### Data for this exercise:
-- Opening Marker --

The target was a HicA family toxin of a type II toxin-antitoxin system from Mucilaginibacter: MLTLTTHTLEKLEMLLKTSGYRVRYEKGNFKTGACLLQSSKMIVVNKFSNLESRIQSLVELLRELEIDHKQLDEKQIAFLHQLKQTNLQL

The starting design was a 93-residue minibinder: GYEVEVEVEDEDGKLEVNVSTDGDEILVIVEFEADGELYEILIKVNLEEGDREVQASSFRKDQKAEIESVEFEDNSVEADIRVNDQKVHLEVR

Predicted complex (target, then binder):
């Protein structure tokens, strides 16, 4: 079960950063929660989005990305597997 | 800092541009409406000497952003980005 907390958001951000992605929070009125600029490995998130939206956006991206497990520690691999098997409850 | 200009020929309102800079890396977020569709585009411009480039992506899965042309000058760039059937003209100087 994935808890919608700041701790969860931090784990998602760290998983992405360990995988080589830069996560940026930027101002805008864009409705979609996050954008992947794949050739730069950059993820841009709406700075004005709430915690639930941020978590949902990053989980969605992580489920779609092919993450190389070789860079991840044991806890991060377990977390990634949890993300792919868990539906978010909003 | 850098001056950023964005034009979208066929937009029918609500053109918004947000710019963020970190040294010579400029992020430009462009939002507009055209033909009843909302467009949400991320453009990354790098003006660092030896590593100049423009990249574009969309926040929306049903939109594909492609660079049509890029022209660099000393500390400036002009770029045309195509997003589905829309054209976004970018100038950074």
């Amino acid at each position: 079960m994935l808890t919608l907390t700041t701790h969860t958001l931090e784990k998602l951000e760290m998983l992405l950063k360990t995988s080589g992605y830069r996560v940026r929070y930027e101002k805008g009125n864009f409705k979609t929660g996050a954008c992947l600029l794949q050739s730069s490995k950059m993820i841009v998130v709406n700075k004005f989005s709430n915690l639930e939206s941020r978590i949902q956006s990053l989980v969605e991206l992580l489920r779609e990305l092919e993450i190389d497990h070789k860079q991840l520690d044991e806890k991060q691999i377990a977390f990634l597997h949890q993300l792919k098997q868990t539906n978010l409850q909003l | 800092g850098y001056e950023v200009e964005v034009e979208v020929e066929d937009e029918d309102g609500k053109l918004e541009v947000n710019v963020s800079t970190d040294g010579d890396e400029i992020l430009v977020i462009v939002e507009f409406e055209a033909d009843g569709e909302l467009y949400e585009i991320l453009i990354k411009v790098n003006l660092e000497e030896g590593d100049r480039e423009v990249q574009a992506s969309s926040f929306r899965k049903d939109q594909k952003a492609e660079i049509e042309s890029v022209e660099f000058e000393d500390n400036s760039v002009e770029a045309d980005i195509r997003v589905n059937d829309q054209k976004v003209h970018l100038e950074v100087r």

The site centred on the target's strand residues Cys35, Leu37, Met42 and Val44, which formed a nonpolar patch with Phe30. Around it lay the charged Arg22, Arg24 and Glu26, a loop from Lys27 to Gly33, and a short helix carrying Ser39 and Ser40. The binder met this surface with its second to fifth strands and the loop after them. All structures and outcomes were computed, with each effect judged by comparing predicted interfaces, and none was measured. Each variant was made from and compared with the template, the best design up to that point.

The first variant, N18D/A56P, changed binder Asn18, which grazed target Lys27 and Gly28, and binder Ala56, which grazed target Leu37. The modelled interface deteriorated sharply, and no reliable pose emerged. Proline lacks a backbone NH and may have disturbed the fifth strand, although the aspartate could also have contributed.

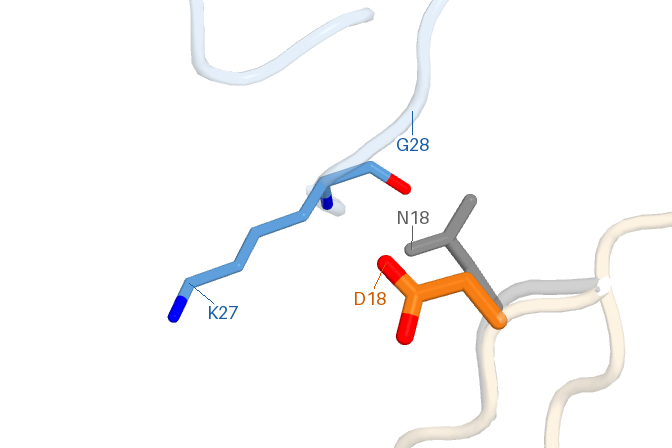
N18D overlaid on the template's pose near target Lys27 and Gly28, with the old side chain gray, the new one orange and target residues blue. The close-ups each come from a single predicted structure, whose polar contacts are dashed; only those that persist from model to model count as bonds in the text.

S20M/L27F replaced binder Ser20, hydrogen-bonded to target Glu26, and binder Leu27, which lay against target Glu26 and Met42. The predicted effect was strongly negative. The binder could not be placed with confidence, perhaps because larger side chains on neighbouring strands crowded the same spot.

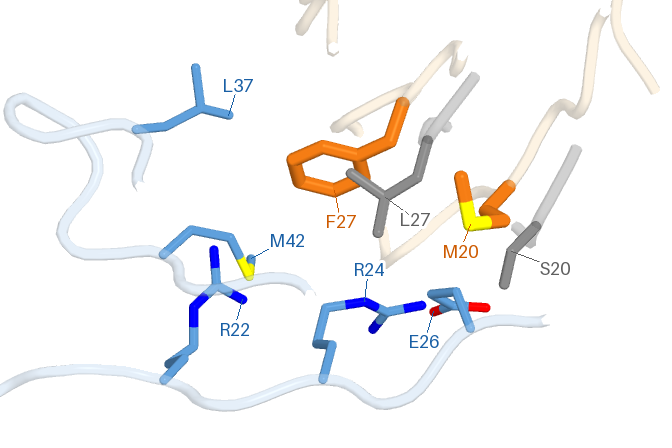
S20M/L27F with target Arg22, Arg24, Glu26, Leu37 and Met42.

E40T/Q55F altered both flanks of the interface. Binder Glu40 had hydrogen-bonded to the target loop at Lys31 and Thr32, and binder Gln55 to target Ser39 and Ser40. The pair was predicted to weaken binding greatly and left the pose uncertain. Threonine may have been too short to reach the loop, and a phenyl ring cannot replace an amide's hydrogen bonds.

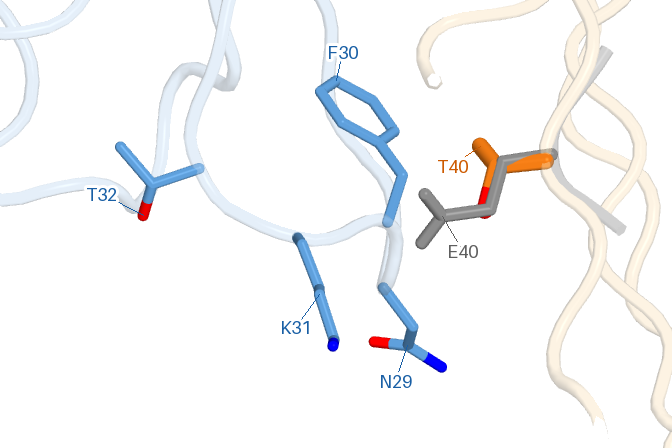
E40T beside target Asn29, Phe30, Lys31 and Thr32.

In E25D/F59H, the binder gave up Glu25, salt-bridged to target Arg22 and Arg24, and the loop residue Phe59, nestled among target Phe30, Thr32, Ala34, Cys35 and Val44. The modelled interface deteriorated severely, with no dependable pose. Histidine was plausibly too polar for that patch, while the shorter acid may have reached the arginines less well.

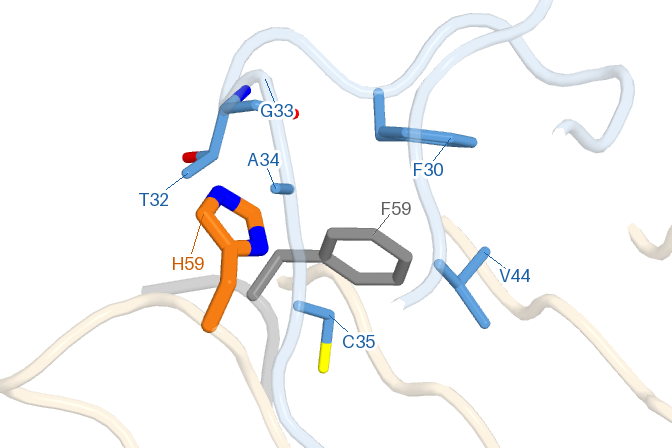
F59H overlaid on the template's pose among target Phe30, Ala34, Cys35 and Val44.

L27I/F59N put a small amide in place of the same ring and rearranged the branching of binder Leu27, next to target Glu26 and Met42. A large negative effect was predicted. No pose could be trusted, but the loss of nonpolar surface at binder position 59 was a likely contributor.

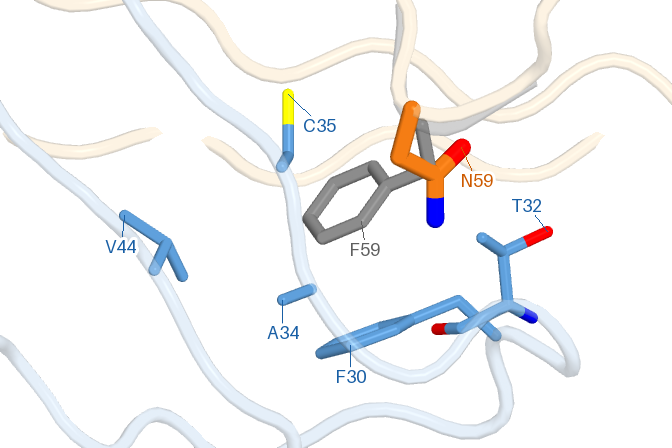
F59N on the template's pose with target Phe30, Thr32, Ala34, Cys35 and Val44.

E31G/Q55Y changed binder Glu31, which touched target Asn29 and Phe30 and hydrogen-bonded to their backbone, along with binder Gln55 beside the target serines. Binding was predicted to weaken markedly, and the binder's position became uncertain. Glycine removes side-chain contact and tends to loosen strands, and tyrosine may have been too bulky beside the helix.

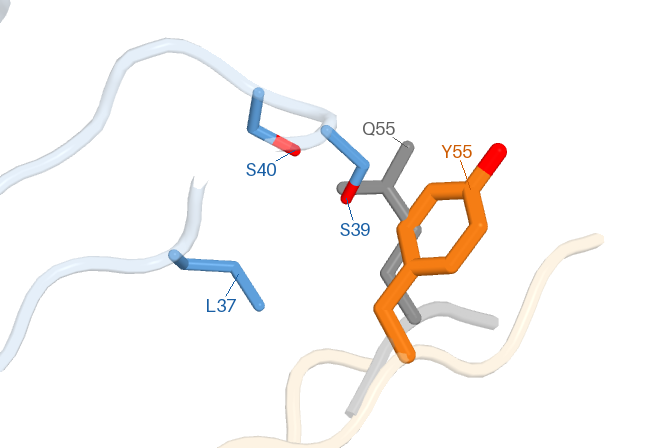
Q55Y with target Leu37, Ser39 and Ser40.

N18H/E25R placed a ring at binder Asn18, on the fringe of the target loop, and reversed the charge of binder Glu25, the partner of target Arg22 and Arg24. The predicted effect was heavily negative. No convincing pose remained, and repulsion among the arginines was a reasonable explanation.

-- Closing Marker --

### Task brief:
Repeat the data above exactly, images excluded.

### Written solution:
The target was a HicA family toxin of a type II toxin-antitoxin system from Mucilaginibacter: MLTLTTHTLEKLEMLLKTSGYRVRYEKGNFKTGACLLQSSKMIVVNKFSNLESRIQSLVELLRELEIDHKQLDEKQIAFLHQLKQTNLQL

The starting design was a 93-residue minibinder: GYEVEVEVEDEDGKLEVNVSTDGDEILVIVEFEADGELYEILIKVNLEEGDREVQASSFRKDQKAEIESVEFEDNSVEADIRVNDQKVHLEVR

Predicted complex (target, then binder):
């Protein structure tokens, strides 16, 4: 079960950063929660989005990305597997 | 800092541009409406000497952003980005 907390958001951000992605929070009125600029490995998130939206956006991206497990520690691999098997409850 | 200009020929309102800079890396977020569709585009411009480039992506899965042309000058760039059937003209100087 994935808890919608700041701790969860931090784990998602760290998983992405360990995988080589830069996560940026930027101002805008864009409705979609996050954008992947794949050739730069950059993820841009709406700075004005709430915690639930941020978590949902990053989980969605992580489920779609092919993450190389070789860079991840044991806890991060377990977390990634949890993300792919868990539906978010909003 | 850098001056950023964005034009979208066929937009029918609500053109918004947000710019963020970190040294010579400029992020430009462009939002507009055209033909009843909302467009949400991320453009990354790098003006660092030896590593100049423009990249574009969309926040929306049903939109594909492609660079049509890029022209660099000393500390400036002009770029045309195509997003589905829309054209976004970018100038950074």
């Amino acid at each position: 079960m994935l808890t919608l907390t700041t701790h969860t958001l931090e784990k998602l951000e760290m998983l992405l950063k360990t995988s080589g992605y830069r996560v940026r929070y930027e101002k805008g009125n864009f409705k979609t929660g996050a954008c992947l600029l794949q050739s730069s490995k950059m993820i841009v998130v709406n700075k004005f989005s709430n915690l639930e939206s941020r978590i949902q956006s990053l989980v969605e991206l992580l489920r779609e990305l092919e993450i190389d497990h070789k860079q991840l520690d044991e806890k991060q691999i377990a977390f990634l597997h949890q993300l792919k098997q868990t539906n978010l409850q909003l | 800092g850098y001056e950023v200009e964005v034009e979208v020929e066929d937009e029918d309102g609500k053109l918004e541009v947000n710019v963020s800079t970190d040294g010579d890396e400029i992020l430009v977020i462009v939002e507009f409406e055209a033909d009843g569709e909302l467009y949400e585009i991320l453009i990354k411009v790098n003006l660092e000497e030896g590593d100049r480039e423009v990249q574009a992506s969309s926040f929306r899965k049903d939109q594909k952003a492609e660079i049509e042309s890029v022209e660099f000058e000393d500390n400036s760039v002009e770029a045309d980005i195509r997003v589905n059937d829309q054209k976004v003209h970018l100038e950074v100087r």

The site centred on the target's strand residues Cys35, Leu37, Met42 and Val44, which formed a nonpolar patch with Phe30. Around it lay the charged Arg22, Arg24 and Glu26, a loop from Lys27 to Gly33, and a short helix carrying Ser39 and Ser40. The binder met this surface with its second to fifth strands and the loop after them. All structures and outcomes were computed, with each effect judged by comparing predicted interfaces, and none was measured. Each variant was made from and compared with the template, the best design up to that point.

The first variant, N18D/A56P, changed binder Asn18, which grazed target Lys27 and Gly28, and binder Ala56, which grazed target Leu37. The modelled interface deteriorated sharply, and no reliable pose emerged. Proline lacks a backbone NH and may have disturbed the fifth strand, although the aspartate could also have contributed.

N18D overlaid on the template's pose near target Lys27 and Gly28, with the old side chain gray, the new one orange and target residues blue. The close-ups each come from a single predicted structure, whose polar contacts are dashed; only those that persist from model to model count as bonds in the text.

S20M/L27F replaced binder Ser20, hydrogen-bonded to target Glu26, and binder Leu27, which lay against target Glu26 and Met42. The predicted effect was strongly negative. The binder could not be placed with confidence, perhaps because larger side chains on neighbouring strands crowded the same spot.

S20M/L27F with target Arg22, Arg24, Glu26, Leu37 and Met42.

E40T/Q55F altered both flanks of the interface. Binder Glu40 had hydrogen-bonded to the target loop at Lys31 and Thr32, and binder Gln55 to target Ser39 and Ser40. The pair was predicted to weaken binding greatly and left the pose uncertain. Threonine may have been too short to reach the loop, and a phenyl ring cannot replace an amide's hydrogen bonds.

E40T beside target Asn29, Phe30, Lys31 and Thr32.

In E25D/F59H, the binder gave up Glu25, salt-bridged to target Arg22 and Arg24, and the loop residue Phe59, nestled among target Phe30, Thr32, Ala34, Cys35 and Val44. The modelled interface deteriorated severely, with no dependable pose. Histidine was plausibly too polar for that patch, while the shorter acid may have reached the arginines less well.

F59H overlaid on the template's pose among target Phe30, Ala34, Cys35 and Val44.

L27I/F59N put a small amide in place of the same ring and rearranged the branching of binder Leu27, next to target Glu26 and Met42. A large negative effect was predicted. No pose could be trusted, but the loss of nonpolar surface at binder position 59 was a likely contributor.

F59N on the template's pose with target Phe30, Thr32, Ala34, Cys35 and Val44.

E31G/Q55Y changed binder Glu31, which touched target Asn29 and Phe30 and hydrogen-bonded to their backbone, along with binder Gln55 beside the target serines. Binding was predicted to weaken markedly, and the binder's position became uncertain. Glycine removes side-chain contact and tends to loosen strands, and tyrosine may have been too bulky beside the helix.

Q55Y with target Leu37, Ser39 and Ser40.

N18H/E25R placed a ring at binder Asn18, on the fringe of the target loop, and reversed the charge of binder Glu25, the partner of target Arg22 and Arg24. The predicted effect was heavily negative. No convincing pose remained, and repulsion among the arginines was a reasonable explanation.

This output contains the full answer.